Earlier, Bloomberg “discovered” that “Corporate America Has Quietly Re-levered”, reporting that “one of the biggest post-financial crisis imbalances sits on corporate balance sheets” citing a Goldman report.

Actually it hasn’t been quiet at all: while to some this is news, our readers have been well-aware of this trend since January 2014 when we first reported that “Corporations Have Record Cash: They Also Have Record-er Debt, As Net Leverage Soars 15% Above Its 2008 Peak
“, and then most recently this weekend when on Sunday we reported, again very unquietly, that“Corporate Leverage Is At Record Levels.”

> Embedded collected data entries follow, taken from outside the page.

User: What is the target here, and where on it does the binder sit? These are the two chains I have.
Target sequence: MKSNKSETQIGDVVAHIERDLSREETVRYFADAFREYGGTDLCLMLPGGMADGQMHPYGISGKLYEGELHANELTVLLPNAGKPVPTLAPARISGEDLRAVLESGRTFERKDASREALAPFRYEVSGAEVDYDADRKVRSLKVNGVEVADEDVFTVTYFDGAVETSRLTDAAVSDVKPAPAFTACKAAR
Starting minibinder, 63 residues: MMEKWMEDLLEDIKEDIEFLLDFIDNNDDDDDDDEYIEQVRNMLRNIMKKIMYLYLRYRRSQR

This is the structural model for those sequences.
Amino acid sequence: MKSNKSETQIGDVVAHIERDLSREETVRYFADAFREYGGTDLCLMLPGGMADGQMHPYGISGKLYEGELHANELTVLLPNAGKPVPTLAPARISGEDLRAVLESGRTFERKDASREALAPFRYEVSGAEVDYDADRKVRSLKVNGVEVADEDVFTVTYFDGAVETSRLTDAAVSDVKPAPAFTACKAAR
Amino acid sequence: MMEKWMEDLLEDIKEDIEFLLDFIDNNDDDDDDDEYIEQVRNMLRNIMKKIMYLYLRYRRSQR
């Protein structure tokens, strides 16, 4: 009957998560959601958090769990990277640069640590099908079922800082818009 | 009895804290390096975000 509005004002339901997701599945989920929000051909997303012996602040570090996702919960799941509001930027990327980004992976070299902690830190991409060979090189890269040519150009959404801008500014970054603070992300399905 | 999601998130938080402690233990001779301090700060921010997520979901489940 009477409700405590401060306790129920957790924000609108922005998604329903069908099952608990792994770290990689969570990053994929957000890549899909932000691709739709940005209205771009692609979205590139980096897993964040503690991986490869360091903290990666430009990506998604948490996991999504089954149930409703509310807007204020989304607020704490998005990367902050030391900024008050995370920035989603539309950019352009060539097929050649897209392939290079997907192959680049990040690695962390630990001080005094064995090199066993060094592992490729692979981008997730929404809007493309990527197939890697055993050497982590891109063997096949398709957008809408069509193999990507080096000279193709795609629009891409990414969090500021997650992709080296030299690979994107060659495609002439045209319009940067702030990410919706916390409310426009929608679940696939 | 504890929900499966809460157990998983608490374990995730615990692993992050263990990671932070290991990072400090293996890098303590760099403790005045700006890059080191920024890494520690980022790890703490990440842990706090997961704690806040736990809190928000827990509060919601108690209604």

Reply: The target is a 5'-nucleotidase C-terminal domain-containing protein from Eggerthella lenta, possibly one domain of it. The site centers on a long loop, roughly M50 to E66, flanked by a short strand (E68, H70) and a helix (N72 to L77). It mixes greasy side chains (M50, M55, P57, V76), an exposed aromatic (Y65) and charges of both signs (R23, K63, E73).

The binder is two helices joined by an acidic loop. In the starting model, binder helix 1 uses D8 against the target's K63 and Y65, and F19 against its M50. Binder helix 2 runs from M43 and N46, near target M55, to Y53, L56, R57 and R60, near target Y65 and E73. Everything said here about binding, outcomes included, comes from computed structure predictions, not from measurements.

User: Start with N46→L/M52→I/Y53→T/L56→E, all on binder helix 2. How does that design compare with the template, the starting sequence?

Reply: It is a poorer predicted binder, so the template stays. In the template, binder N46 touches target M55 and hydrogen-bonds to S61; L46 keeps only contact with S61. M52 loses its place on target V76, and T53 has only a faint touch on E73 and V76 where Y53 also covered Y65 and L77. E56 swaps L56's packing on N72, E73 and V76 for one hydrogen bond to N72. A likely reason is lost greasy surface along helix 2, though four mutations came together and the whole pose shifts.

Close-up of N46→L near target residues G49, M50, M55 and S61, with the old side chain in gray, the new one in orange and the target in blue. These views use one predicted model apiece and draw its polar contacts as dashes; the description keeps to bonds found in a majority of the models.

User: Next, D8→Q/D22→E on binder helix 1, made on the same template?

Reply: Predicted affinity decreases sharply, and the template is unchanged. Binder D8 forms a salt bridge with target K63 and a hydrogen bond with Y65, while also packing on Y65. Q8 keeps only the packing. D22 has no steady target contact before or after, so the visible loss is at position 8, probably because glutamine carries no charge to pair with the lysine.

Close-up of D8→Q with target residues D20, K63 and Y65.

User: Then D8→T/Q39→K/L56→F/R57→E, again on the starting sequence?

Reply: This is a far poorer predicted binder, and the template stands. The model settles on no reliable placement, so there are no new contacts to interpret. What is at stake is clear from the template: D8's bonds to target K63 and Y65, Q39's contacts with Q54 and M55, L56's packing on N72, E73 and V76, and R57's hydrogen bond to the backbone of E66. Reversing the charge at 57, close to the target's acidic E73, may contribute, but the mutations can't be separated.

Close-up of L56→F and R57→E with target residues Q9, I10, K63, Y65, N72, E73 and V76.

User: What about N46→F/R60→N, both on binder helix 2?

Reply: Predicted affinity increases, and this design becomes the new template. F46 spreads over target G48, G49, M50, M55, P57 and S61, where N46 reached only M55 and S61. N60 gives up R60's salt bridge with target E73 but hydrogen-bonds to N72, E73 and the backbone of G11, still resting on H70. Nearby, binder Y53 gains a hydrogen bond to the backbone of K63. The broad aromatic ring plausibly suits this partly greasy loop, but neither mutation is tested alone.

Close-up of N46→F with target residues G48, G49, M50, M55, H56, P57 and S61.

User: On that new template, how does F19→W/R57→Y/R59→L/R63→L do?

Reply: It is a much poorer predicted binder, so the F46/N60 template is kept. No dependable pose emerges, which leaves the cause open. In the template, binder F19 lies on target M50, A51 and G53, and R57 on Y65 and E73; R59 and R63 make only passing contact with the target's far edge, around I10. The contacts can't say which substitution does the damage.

Furthermore, as we further noted in “Why The Stock Buyback Spree Is Ending” that” the 3-fold increase in share buybacks in the past five years has been the key driver of corporate re-leveraging. In large part, buybacks have been the result of strong incentives provided to corporate managers by activists in particular and equity investors in general.”

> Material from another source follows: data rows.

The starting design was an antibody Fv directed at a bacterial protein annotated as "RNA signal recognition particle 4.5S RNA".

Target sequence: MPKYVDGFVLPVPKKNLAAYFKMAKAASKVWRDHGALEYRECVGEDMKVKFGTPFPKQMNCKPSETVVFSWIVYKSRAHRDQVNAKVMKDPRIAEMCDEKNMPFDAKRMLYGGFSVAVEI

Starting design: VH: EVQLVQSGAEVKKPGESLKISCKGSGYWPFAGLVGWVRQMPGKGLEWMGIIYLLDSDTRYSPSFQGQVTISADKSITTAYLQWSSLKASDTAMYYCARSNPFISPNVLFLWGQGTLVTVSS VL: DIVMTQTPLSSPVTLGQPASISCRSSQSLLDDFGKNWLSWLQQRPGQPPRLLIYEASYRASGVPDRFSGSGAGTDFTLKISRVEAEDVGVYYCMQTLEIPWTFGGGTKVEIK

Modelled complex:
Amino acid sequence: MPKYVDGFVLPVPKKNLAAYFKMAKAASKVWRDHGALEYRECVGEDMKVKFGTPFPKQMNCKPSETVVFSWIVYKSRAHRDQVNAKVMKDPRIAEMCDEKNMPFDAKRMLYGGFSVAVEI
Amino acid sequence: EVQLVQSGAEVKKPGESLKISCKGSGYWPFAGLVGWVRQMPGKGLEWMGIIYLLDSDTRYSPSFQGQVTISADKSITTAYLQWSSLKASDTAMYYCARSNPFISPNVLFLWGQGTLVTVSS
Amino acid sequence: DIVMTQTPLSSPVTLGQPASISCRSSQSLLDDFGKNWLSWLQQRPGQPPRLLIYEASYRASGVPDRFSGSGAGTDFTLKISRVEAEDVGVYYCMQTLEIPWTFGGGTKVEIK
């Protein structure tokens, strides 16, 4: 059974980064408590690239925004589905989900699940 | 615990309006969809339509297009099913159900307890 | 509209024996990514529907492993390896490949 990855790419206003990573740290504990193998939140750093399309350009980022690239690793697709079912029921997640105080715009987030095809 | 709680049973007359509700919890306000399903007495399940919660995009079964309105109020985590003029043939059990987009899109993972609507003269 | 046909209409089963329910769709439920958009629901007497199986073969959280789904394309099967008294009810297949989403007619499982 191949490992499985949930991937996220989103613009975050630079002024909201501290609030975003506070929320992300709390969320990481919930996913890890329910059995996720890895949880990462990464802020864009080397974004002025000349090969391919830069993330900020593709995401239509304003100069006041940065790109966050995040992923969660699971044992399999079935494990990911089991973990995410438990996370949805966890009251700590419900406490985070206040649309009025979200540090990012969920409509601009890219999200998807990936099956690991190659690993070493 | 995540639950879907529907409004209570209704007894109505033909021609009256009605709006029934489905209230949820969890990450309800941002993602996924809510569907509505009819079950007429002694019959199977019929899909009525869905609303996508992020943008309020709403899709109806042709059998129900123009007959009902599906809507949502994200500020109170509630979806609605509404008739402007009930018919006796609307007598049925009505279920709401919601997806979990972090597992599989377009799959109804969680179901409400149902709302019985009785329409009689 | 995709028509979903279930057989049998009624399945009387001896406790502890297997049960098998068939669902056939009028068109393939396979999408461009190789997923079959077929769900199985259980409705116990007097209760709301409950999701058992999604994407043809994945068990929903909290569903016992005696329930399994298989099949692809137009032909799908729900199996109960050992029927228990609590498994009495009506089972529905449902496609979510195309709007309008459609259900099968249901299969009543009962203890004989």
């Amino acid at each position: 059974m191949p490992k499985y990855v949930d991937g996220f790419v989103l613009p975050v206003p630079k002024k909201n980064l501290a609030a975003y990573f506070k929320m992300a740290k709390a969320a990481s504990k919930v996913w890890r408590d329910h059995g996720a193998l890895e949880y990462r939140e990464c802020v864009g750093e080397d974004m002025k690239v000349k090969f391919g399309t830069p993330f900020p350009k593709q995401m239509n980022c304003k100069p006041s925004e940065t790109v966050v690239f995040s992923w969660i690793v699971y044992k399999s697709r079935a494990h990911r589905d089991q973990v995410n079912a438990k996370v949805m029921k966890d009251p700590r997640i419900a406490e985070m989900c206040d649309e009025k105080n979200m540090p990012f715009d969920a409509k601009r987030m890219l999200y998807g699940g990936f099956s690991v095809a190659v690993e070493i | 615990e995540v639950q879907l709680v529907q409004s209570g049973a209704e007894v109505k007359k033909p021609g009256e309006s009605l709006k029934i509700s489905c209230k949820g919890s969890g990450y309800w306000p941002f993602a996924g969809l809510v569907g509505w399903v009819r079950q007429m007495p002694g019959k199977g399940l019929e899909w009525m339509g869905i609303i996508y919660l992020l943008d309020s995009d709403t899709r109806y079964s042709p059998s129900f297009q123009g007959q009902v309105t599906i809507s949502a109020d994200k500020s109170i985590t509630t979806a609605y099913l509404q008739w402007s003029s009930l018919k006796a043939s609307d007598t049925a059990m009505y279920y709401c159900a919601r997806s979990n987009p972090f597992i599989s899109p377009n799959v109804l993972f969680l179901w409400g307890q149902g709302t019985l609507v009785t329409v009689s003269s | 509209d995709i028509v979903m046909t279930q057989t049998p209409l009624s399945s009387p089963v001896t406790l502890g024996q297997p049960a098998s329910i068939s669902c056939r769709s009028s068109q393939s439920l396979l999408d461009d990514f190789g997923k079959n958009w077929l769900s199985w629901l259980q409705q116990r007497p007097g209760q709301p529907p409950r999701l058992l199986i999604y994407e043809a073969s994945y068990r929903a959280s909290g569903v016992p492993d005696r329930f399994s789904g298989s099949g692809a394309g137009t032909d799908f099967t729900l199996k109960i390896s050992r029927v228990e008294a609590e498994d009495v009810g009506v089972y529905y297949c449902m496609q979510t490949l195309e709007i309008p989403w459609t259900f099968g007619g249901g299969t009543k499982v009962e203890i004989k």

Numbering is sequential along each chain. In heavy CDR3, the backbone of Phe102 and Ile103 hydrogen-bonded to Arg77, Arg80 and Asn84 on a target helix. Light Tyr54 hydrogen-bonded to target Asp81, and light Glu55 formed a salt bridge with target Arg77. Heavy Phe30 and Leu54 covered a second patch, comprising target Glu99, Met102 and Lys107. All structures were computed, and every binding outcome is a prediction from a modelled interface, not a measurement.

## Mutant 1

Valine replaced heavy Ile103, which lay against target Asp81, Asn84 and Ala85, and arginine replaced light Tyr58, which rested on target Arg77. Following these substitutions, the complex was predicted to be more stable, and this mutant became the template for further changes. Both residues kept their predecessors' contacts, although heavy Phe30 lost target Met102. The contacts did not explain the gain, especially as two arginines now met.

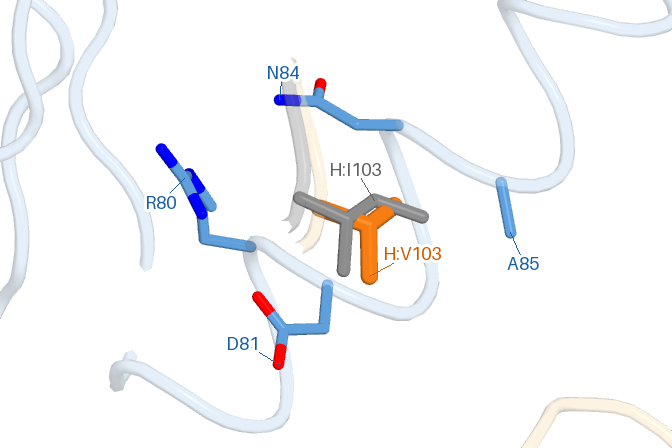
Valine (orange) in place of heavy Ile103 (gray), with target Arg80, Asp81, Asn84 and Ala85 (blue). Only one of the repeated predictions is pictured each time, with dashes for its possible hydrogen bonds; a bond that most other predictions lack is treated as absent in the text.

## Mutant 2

Two days later, Goldman also confirmed this observation: “So, does this mean the levered re-cap is dead? In our view, the answer is yes for the broad market, though legacy Tech should prove an exception given substantial balance sheet capacity

Goldman added even scarier overtones overnight, when it said that “like a bad dream, imbalances have been building the last few years. Corporates have levered up and the M&A boom has driven goodwill to multi-year highs. With the United States on the verge of the first interest rate hikes in almost a decade, we question the sustainability of these trends.Companies that have “manufactured earnings” vs. generating organic growth and reinvesting in their businesses are in the spotlight with investors rewarding high-returning stocks while punishing those with weak balance sheets, outsized buybacks and/or EPS growth.”